-->

Jika Butuh Asing, Bukan Mandiri Namun Bunuh Diri

Oleh: Rut Sri Wahyuningsih
(Institut Literasi dan Peradaban) 

Penamabda.com - Menteri Keuangan (Menkeu) Sri Mulyani menyebutkan, sektor swasta memiliki peranan sangat penting dalam pemulihan ekonomi Indonesia.  Apabila mereka tidak pulih, sulit rasanya bagi ekonomi Indonesia untuk bangkit dari tekanan pandemi Covid-19 ( Republika.co.id, 29/7/2020).

Sri Mulyani  mengatakan, belanja pemerintah melalui Anggaran Pendapatan dan Belanja Negara (APBN) hanya berkontribusi 16 persen terhadap Produk Domestik Bruto (PDB). Artinya, sebagian besar perekonomian didorong oleh swasta dan konsumsi masyarakat.

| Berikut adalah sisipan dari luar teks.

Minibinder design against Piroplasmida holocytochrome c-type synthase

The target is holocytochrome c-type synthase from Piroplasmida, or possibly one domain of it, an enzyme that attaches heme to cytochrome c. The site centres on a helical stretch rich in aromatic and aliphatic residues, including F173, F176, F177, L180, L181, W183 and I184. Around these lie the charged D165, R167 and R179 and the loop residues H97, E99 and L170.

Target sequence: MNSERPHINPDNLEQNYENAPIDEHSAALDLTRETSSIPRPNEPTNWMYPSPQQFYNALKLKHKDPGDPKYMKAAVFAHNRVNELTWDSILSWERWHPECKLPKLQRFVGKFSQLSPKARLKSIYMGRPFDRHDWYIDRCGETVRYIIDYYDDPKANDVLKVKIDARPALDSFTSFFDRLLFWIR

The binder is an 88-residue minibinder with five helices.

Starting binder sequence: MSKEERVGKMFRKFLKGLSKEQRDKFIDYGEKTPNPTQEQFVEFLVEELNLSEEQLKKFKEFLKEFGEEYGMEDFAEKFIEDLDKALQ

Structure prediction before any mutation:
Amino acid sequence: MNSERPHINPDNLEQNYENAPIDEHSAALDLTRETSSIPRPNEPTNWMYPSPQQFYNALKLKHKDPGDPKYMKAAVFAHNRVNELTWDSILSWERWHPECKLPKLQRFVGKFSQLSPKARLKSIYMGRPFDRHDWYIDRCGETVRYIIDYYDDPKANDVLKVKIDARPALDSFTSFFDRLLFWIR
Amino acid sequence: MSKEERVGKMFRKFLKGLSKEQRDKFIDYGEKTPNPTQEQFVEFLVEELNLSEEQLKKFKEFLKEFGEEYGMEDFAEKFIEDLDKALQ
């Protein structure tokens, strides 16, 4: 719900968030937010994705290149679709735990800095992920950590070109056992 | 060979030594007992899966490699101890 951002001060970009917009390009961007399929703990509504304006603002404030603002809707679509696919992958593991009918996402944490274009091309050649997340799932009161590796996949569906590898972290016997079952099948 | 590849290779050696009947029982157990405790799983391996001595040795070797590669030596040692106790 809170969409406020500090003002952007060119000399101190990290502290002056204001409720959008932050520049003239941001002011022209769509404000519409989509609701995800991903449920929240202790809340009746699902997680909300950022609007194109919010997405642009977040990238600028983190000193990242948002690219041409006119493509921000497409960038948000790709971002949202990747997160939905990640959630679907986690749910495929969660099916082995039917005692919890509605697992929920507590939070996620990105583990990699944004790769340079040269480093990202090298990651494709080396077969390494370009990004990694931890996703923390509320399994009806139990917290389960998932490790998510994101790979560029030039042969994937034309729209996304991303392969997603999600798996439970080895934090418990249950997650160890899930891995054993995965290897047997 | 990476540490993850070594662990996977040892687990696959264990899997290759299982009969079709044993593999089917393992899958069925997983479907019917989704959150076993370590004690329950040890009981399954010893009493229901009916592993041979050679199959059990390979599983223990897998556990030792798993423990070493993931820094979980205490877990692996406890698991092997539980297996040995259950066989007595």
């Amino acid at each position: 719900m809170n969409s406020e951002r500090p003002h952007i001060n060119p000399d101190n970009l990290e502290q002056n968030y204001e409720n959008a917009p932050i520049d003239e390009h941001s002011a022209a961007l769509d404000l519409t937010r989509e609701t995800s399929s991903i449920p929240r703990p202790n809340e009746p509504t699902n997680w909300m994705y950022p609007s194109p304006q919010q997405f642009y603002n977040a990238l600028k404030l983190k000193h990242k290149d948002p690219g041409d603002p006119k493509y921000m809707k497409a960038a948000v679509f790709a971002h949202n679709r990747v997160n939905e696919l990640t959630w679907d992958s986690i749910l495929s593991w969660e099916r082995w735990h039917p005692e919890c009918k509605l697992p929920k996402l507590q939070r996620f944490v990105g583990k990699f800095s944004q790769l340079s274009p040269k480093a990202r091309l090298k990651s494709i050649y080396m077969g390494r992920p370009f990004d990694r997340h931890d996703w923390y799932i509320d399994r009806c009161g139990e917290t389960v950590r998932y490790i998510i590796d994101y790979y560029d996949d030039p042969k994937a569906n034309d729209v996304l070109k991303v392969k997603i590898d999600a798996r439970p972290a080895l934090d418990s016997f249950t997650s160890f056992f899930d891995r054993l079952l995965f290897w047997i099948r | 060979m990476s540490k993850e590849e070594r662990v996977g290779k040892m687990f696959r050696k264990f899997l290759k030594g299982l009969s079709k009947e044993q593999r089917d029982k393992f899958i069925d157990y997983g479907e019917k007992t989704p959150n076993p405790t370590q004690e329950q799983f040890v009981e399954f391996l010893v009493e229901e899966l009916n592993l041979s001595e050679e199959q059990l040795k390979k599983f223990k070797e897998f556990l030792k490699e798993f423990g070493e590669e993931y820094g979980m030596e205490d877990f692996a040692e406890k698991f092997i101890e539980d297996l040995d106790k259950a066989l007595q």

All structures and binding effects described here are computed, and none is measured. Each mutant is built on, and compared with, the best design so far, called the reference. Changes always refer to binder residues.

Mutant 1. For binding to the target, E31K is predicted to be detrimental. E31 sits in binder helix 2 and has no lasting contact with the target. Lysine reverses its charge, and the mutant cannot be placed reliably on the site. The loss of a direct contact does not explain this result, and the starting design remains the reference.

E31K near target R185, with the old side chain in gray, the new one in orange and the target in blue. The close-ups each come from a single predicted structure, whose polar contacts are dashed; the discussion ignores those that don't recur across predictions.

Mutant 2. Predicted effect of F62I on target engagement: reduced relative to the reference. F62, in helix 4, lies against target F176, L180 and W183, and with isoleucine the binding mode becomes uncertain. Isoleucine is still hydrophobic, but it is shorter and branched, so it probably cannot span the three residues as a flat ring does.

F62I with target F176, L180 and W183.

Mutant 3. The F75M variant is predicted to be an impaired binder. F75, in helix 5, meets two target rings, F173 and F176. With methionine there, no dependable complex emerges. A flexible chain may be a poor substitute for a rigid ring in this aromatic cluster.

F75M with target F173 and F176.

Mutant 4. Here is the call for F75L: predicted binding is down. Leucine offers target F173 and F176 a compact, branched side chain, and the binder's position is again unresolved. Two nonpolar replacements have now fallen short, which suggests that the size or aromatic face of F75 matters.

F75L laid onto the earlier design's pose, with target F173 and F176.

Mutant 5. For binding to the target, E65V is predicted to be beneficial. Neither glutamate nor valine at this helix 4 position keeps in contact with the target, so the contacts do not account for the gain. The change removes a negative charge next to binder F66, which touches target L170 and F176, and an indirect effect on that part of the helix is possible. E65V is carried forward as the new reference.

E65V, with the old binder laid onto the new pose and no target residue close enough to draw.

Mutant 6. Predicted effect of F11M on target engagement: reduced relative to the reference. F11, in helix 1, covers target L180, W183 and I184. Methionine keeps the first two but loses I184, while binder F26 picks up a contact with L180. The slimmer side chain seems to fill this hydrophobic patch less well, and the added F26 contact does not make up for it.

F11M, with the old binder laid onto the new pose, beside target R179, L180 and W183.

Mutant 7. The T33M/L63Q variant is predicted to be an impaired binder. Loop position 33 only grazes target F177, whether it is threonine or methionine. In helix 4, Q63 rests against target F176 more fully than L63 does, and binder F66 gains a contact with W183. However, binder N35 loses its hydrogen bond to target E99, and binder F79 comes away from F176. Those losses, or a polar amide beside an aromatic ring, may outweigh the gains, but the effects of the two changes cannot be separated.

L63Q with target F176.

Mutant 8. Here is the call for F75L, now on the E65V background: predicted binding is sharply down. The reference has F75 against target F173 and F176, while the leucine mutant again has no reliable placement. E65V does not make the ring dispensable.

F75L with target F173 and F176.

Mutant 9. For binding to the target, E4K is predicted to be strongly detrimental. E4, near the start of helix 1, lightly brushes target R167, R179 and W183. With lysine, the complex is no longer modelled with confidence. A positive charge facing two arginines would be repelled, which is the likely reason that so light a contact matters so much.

"Nggak mungkin ekonomi bangkit tanpa sektor swasta, korporasi, juga bangkit lagi," tuturnya dalam Penandatanganan Perjanjian Kerja Sama dan Nota Kesepahaman untuk Program Penjaminan Pemerintah Kepada Korporasi Padat Karya dalam Rangka Percepatan Pemulihan Ekonomi Nasional. 

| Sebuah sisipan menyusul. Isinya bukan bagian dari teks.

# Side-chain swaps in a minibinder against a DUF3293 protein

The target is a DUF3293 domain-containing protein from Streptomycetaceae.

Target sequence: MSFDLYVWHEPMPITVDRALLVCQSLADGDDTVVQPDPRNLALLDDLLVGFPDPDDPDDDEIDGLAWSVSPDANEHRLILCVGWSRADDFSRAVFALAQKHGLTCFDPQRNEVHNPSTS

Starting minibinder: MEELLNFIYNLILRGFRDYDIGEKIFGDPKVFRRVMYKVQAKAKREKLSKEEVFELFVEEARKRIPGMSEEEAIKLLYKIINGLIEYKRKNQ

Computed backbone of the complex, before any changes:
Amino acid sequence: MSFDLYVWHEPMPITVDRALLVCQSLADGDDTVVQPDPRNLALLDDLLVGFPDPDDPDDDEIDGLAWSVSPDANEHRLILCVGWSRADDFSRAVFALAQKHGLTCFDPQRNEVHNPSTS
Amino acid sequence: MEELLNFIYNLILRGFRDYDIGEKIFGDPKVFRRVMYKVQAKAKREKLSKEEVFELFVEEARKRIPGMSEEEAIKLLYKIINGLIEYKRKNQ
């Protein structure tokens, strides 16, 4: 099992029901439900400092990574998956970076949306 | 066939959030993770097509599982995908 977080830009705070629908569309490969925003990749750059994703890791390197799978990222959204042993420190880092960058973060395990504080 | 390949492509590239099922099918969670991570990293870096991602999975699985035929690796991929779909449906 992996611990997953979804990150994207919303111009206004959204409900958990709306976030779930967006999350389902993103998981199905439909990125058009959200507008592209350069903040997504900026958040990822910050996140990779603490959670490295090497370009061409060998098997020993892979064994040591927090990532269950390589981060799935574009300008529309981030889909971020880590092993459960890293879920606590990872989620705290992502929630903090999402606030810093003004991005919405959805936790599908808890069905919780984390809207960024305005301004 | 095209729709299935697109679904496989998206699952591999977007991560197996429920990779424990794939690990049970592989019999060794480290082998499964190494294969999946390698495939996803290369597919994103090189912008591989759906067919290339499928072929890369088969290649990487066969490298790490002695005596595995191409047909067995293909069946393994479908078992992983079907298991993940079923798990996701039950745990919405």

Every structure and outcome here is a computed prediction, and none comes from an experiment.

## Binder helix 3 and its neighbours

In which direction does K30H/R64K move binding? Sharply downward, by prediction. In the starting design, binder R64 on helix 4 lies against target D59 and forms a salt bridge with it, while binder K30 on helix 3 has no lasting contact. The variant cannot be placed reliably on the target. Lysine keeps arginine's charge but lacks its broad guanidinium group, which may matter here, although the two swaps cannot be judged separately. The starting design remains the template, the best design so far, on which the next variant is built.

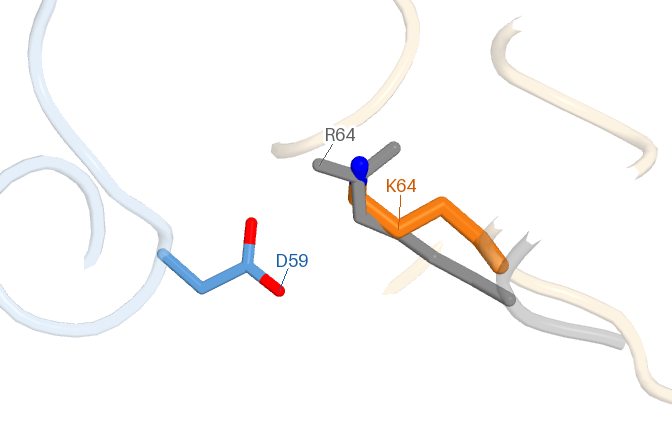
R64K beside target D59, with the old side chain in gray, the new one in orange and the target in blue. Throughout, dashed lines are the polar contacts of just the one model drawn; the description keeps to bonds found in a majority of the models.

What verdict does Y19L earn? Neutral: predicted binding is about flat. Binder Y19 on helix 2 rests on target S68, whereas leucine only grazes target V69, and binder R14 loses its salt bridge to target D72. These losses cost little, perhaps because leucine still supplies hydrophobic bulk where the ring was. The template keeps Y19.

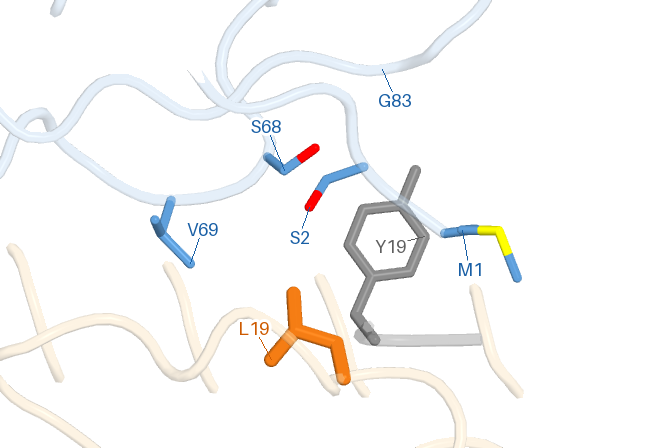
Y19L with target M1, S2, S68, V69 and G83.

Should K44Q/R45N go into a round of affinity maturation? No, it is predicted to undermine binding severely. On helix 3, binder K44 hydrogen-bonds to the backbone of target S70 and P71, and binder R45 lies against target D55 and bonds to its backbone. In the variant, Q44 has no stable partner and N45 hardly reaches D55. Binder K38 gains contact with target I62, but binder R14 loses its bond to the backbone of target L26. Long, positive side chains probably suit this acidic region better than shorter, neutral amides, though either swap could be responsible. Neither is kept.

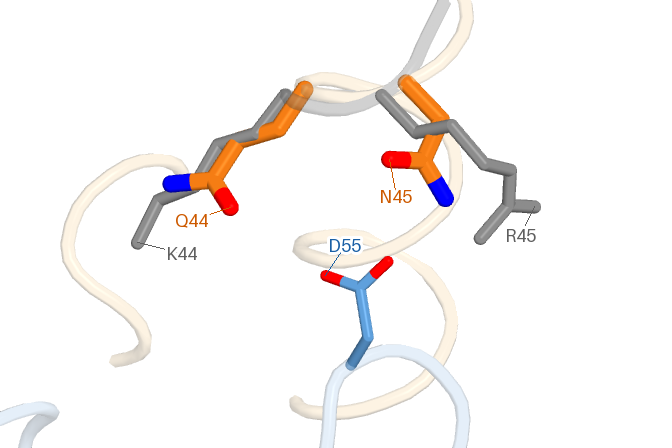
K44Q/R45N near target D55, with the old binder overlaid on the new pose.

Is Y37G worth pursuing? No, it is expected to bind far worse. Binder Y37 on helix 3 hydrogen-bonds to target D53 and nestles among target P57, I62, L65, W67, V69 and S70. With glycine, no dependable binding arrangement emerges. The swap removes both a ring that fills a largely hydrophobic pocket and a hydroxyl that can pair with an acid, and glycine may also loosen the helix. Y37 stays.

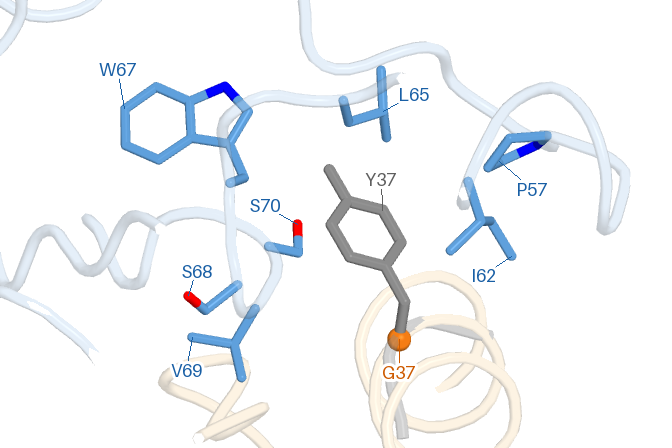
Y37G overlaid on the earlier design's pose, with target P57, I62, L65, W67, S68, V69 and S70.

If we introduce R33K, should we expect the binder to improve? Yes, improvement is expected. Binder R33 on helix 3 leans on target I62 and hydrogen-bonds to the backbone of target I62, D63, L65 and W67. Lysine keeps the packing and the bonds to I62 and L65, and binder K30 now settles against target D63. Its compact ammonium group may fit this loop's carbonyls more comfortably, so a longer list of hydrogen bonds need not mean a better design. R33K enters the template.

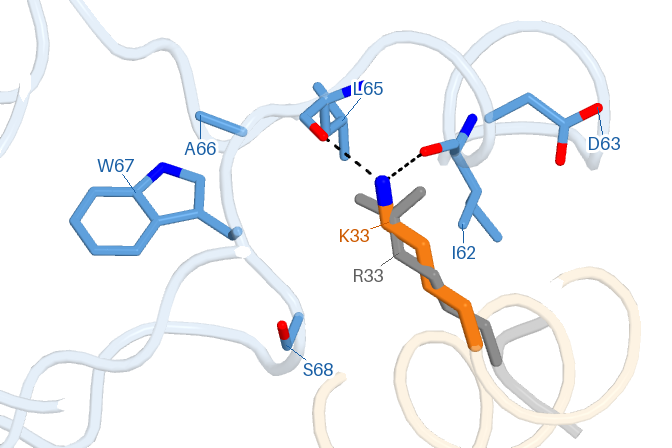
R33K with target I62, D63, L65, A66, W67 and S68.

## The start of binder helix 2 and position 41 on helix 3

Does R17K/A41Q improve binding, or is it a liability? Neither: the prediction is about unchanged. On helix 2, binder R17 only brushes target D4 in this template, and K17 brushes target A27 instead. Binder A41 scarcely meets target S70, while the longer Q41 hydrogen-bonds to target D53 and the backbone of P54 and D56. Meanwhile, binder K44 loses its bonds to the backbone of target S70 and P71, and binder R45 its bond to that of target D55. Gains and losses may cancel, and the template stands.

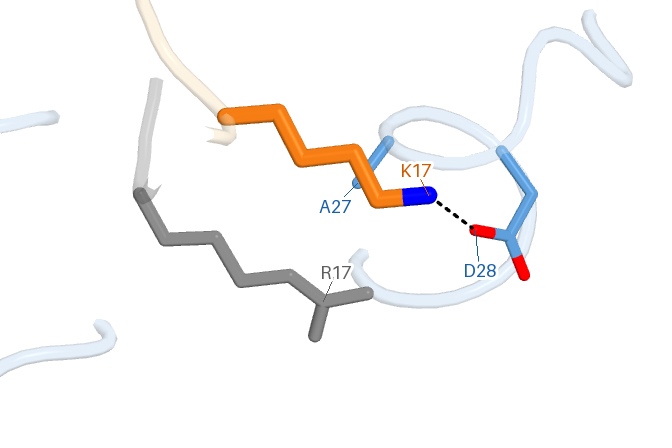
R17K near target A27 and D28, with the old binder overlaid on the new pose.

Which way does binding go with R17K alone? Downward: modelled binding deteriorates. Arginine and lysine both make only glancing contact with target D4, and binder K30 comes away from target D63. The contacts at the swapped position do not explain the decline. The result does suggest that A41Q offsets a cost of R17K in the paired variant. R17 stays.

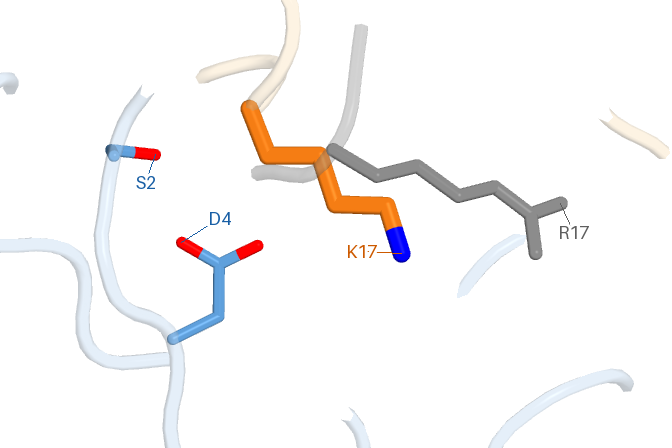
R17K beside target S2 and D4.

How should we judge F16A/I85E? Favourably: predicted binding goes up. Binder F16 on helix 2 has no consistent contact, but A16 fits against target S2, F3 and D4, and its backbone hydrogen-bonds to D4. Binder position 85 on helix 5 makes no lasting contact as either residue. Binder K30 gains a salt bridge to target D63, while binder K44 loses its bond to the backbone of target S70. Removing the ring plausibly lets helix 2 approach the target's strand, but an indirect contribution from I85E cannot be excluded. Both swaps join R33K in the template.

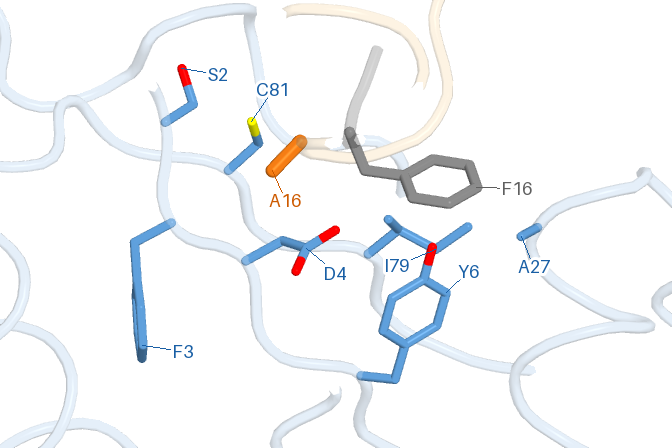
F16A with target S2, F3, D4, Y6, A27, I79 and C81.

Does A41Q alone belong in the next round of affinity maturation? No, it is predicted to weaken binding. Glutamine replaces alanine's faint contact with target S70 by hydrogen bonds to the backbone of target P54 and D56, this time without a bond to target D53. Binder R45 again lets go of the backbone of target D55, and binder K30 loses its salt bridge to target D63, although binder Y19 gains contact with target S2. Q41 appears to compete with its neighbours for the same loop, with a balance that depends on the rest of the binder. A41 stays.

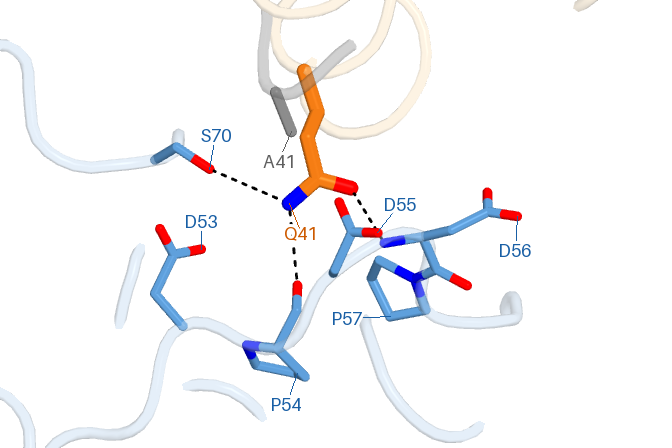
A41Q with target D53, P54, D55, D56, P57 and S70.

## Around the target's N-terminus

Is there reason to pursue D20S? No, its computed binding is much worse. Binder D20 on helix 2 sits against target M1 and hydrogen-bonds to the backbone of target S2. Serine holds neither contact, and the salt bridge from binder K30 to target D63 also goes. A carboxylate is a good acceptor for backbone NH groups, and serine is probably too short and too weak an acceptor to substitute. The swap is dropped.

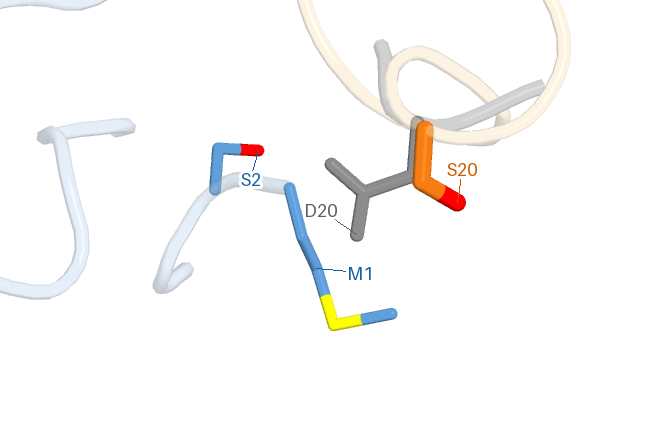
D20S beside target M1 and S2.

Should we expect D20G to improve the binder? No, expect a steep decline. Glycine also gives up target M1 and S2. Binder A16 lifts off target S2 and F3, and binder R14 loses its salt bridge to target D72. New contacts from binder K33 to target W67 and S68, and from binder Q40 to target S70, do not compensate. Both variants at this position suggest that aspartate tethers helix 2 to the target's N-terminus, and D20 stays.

Dengan krusialnya sektor swasta, Sri menjelaskan, pemerintah berupaya terus memberikan katalisator. Salah satunya melalui penjaminan kredit modal kerja 60 persen hingga 80 persen terhadap perbankan yang menyalurkan kredit ke dunia usaha, terutama sektor padat karya. Besaran tambahan kredit modal kerja yang dijamin bernilai antara Rp 10 miliar hingga Rp 1 triliun.

Sebelumnya, pemerintah sudah terlebih dahulu memberikan penjaminan kredit modal kerja untuk UMKM dengan kredit di bawah Rp 10 miliar.

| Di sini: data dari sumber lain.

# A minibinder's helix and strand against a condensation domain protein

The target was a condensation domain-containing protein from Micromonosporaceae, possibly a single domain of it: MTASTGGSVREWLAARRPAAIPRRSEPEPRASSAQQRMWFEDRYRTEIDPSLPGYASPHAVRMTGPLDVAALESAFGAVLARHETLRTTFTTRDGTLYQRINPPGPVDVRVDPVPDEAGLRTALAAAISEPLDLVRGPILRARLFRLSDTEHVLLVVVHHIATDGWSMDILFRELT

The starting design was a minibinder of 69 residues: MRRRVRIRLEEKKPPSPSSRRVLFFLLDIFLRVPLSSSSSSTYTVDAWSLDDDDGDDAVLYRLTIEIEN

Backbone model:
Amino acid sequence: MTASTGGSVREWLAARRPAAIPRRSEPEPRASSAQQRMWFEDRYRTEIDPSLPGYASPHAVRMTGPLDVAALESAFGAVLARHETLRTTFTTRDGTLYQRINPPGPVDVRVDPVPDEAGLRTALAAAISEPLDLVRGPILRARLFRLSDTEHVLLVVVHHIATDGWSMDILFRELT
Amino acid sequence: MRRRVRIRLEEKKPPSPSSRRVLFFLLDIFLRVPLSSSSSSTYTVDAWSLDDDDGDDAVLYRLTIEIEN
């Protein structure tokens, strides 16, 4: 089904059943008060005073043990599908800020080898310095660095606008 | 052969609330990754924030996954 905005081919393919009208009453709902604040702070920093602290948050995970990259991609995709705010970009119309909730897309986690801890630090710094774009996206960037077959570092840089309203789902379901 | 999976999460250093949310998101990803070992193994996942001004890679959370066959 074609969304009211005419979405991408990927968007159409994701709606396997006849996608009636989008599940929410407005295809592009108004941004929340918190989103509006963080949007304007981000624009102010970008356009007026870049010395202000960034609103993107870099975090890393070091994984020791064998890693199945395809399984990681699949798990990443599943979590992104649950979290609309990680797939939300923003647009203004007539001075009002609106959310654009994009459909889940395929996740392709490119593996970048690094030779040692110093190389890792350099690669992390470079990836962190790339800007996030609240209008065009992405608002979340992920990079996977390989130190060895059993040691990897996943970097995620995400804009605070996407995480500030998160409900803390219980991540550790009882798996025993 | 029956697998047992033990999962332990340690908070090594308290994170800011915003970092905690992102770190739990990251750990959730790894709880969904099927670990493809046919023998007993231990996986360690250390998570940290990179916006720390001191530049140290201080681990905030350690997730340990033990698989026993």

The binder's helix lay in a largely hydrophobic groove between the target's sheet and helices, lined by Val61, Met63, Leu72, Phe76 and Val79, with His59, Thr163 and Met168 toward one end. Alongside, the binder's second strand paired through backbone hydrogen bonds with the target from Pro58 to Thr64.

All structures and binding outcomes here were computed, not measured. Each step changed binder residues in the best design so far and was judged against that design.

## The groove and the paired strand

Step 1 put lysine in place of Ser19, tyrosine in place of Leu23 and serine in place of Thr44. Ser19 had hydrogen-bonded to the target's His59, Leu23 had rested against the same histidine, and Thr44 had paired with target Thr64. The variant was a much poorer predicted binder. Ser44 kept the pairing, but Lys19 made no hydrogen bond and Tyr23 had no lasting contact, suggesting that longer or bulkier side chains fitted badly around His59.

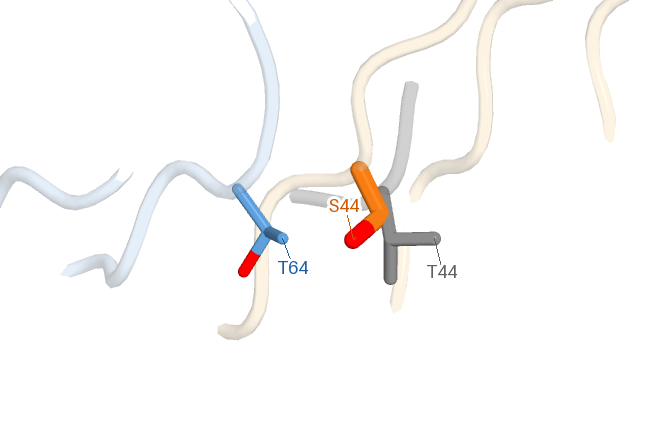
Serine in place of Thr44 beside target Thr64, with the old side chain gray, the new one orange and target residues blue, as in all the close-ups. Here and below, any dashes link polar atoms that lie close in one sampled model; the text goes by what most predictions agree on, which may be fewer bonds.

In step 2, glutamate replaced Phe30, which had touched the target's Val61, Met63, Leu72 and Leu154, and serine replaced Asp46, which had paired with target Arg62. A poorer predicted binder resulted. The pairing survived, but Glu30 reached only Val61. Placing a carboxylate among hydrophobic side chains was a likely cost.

Di sisi lain, pemerintah juga menanggung pembayaran imbal jasa penjaminan (IJP) sebesar 100 persen atas kredit modal kerja sampai dengan Rp 300 miliar. Untuk plafon Rp 300 miliar sampai Rp 1 triliun, pemerintah menanggung 50 persen. IJP disediakan dalam bentuk subsidi, sehingga tidak membebani pelaku usaha.

Pemerintah juga sudah menempatkan dana Rp 30 triliun di Himpunan Bank Negara (Himbara) dan Rp 11 triliun di tujuh Bank Pembangunan Daerah (BPD). Tujuannya, proses penyaluran kredit terus berjalan dan mendukung pemulihan sektor riil tanpa harus membebani perbankan terlalu berat.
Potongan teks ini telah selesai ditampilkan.